Whether it’s a speedy way to create a bar chart or a trick for switching from one window to the next,can help even power users knock out work faster.
Here are a few of our readers’ faves:
1. Jump to the beginning of any Microsoft application by pressing Ctrl + Home. “It’s probably my most-used shortcut,” says Karen R.
2. Create a simple bar chart within a set of data in Excel by pressing F11 in any cell.
3. Switch from one window to the next with Alt-Tab.
4. Using F4 to repeat your last action is definitely a time saver in Microsoft Word, says Brandy. “Say you’re changing the font in certain areas of a document. Once you change the first section, you can highlight the next section and simply use your F4 command to copy the changes.”
5. Move to another page quickly with the F5 key, which brings up the Go To box, recommends Judy.

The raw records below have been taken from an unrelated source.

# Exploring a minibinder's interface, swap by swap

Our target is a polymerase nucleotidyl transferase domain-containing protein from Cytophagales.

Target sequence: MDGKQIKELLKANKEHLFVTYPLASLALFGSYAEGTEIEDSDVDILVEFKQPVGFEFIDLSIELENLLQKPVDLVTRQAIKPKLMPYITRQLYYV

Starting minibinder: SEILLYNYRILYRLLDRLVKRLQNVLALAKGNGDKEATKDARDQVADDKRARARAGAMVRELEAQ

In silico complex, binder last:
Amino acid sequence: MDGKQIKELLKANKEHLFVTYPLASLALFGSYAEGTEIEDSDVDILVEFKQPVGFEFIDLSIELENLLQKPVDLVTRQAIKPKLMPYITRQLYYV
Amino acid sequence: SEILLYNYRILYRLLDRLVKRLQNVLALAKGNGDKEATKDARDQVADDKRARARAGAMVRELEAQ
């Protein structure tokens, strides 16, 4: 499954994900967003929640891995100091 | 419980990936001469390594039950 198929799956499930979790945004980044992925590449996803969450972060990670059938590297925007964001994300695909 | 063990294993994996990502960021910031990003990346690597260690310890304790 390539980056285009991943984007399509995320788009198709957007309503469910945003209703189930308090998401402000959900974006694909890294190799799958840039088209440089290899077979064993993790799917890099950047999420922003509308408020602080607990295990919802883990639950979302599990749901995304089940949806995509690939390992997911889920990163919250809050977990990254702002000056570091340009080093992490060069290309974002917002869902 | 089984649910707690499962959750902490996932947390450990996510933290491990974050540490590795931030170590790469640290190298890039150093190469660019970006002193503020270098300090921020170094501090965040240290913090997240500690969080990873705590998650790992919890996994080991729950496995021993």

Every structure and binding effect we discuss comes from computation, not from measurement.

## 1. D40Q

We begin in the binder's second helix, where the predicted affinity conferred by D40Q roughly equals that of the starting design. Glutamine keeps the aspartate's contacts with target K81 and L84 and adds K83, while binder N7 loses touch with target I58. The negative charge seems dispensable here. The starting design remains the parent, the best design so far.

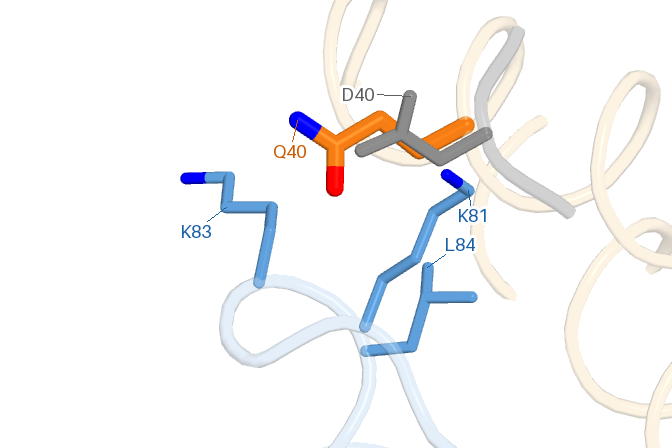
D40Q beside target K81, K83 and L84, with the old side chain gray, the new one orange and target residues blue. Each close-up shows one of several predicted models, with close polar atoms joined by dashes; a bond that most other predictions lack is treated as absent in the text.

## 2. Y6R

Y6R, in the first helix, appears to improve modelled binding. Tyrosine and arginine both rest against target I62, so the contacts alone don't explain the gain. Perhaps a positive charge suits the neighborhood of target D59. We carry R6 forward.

6. Take advantage of the shortcut power of macros. “For example, I like only one space after the end of a sentence,” says Sandy, “but many documents come to me with two spaces. I have a macro to take care of that.”
7. “Some of my favorite keyboard shortcuts in Word are those that control the appearance of text,” says Margaret. Examples: Control + [ to decrease font size one point at a time, and Control + ] to increase font size one point at a time.

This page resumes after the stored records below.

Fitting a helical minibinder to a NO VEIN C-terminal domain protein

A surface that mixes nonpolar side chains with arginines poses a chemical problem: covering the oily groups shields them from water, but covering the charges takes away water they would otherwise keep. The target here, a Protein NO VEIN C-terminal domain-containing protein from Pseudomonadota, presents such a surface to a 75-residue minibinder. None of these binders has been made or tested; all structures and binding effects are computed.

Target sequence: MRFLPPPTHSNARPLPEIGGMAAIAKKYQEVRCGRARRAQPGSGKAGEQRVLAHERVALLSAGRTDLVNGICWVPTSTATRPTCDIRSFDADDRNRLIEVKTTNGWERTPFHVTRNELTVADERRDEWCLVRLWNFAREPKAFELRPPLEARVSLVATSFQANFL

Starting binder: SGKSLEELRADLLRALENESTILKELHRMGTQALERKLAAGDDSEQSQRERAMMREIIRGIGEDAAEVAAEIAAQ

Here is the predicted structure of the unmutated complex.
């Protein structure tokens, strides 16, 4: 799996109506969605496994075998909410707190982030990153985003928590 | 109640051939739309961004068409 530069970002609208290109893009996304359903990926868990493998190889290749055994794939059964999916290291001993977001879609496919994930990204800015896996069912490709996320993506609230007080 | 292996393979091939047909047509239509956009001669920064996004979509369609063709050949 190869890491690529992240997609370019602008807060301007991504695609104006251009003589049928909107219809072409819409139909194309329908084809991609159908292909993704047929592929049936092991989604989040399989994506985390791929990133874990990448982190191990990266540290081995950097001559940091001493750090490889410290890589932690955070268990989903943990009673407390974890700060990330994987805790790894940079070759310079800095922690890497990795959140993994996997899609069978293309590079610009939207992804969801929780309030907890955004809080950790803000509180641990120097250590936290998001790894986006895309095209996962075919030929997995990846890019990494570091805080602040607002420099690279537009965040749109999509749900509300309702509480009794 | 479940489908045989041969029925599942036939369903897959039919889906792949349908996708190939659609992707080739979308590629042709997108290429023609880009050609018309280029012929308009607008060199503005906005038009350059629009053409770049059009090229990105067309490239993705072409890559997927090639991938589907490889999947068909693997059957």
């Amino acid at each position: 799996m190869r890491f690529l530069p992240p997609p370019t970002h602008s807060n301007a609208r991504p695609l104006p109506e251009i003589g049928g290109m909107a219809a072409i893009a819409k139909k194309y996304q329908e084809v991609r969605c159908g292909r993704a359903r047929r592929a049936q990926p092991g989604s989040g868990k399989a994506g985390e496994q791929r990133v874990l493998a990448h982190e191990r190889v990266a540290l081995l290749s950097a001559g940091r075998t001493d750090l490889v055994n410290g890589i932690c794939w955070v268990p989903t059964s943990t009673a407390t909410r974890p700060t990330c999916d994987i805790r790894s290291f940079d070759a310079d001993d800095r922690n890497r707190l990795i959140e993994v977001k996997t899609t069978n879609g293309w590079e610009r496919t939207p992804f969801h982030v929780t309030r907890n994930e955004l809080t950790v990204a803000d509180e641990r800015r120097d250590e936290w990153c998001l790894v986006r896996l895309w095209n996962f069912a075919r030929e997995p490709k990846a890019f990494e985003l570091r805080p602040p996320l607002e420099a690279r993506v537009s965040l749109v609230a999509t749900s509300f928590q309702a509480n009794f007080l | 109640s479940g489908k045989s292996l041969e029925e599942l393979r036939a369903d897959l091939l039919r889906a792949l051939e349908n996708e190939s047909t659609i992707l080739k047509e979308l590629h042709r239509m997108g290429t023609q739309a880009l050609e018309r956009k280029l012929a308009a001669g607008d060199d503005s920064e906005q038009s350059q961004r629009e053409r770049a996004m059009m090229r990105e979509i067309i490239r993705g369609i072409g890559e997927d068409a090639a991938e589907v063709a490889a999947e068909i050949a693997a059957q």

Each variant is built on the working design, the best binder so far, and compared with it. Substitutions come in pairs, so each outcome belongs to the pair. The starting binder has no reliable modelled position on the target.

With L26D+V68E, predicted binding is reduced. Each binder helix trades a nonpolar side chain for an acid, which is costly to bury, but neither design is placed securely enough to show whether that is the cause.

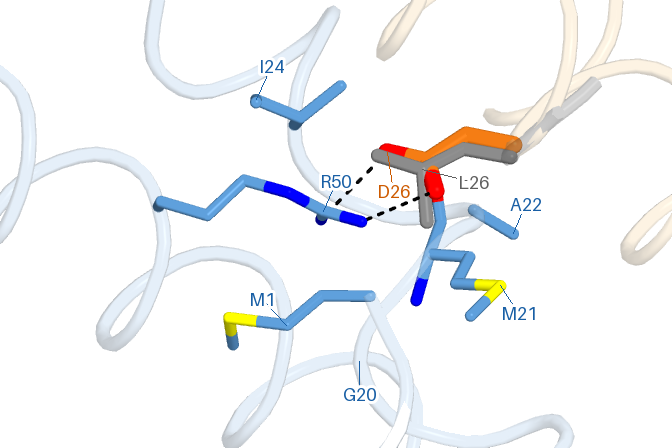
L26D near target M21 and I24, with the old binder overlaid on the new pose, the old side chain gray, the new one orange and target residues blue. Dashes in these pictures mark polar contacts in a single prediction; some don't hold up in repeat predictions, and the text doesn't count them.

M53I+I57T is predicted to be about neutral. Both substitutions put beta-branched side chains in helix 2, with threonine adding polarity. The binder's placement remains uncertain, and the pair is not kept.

8. File away e-mails, once you’ve read them, by pressing Shift + Enter + V to pull up your Folders, says Linda. Type in the first few letters of a folder name to call it up, then hit Enter.

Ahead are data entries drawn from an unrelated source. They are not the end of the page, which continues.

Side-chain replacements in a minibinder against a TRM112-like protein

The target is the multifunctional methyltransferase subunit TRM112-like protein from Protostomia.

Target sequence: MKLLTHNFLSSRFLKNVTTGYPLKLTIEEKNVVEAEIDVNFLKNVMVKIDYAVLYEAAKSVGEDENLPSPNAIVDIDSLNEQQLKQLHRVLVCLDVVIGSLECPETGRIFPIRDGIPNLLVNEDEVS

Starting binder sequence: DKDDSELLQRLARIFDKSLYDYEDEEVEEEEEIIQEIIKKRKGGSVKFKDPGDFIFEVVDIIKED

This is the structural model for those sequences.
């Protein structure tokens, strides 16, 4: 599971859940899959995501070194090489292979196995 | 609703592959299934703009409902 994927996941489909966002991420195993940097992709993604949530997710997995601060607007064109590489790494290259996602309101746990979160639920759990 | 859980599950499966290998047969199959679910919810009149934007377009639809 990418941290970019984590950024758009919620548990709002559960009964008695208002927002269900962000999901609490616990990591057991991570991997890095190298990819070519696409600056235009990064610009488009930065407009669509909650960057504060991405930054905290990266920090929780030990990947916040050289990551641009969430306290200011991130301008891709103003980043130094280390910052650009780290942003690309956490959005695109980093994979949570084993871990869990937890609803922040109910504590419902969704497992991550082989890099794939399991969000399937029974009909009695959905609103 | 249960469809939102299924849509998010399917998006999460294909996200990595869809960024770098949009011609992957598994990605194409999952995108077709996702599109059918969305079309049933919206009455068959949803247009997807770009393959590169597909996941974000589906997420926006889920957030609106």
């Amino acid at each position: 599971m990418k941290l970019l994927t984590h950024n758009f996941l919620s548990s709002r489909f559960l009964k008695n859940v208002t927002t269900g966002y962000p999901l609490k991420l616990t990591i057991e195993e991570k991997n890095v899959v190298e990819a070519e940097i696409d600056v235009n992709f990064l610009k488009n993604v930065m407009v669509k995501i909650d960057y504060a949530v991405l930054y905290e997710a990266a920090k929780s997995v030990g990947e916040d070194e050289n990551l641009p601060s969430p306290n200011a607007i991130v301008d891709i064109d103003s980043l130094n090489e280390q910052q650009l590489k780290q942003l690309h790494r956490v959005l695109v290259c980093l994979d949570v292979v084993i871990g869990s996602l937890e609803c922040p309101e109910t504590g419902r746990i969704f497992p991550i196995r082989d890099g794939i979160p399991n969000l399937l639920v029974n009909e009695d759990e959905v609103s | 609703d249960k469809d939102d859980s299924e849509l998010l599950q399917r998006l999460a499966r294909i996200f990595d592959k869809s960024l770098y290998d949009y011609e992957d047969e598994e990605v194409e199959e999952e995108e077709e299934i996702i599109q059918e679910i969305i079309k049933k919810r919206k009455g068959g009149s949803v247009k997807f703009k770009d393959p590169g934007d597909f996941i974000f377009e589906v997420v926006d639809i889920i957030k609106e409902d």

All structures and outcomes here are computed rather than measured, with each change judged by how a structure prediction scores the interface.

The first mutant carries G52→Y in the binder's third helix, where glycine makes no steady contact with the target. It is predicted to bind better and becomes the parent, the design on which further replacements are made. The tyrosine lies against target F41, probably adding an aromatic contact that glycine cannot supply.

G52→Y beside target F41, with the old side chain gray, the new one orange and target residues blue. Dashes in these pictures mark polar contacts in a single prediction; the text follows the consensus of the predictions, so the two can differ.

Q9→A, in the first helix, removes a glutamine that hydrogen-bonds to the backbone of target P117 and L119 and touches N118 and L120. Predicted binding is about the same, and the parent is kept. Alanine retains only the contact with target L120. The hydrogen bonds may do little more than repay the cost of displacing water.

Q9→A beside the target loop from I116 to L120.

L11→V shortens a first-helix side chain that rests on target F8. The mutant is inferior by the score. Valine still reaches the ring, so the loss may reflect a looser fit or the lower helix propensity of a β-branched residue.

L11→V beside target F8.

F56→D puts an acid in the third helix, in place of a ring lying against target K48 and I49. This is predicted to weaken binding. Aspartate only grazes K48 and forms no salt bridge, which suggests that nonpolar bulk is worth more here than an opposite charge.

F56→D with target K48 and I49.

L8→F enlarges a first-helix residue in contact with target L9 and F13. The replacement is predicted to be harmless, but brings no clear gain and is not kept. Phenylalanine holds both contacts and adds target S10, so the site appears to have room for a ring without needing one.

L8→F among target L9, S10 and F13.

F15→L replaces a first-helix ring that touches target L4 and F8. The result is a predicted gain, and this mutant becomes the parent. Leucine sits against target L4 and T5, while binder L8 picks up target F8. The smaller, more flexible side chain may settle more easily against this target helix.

9. Make up your own shortcuts with ShortKeys Lite, recommend Stephen and Brandy. (Other similar software recommended by admins: AutoHotkey and Keyboard Express.)
“Sometimes I have to enter the same paragraph or contract section in many documents,” says Stephen. “By assigning a shortcut key to them, I can quickly move from one document to another.”
10. Lock your keyboard with Windows Key + L, and minimize your screen with Windows Key + M, says Patty.
11. Generate white space between paragraphs (12 pt. of spacing) in Word and Outlook by pressing Ctrl + Shift + 0 (zero), says Nirma, a self-described “avid shortcut user.”
She also uses Ctrl + M to increase an indent, and Ctrl + Shift + M to decrease an indent.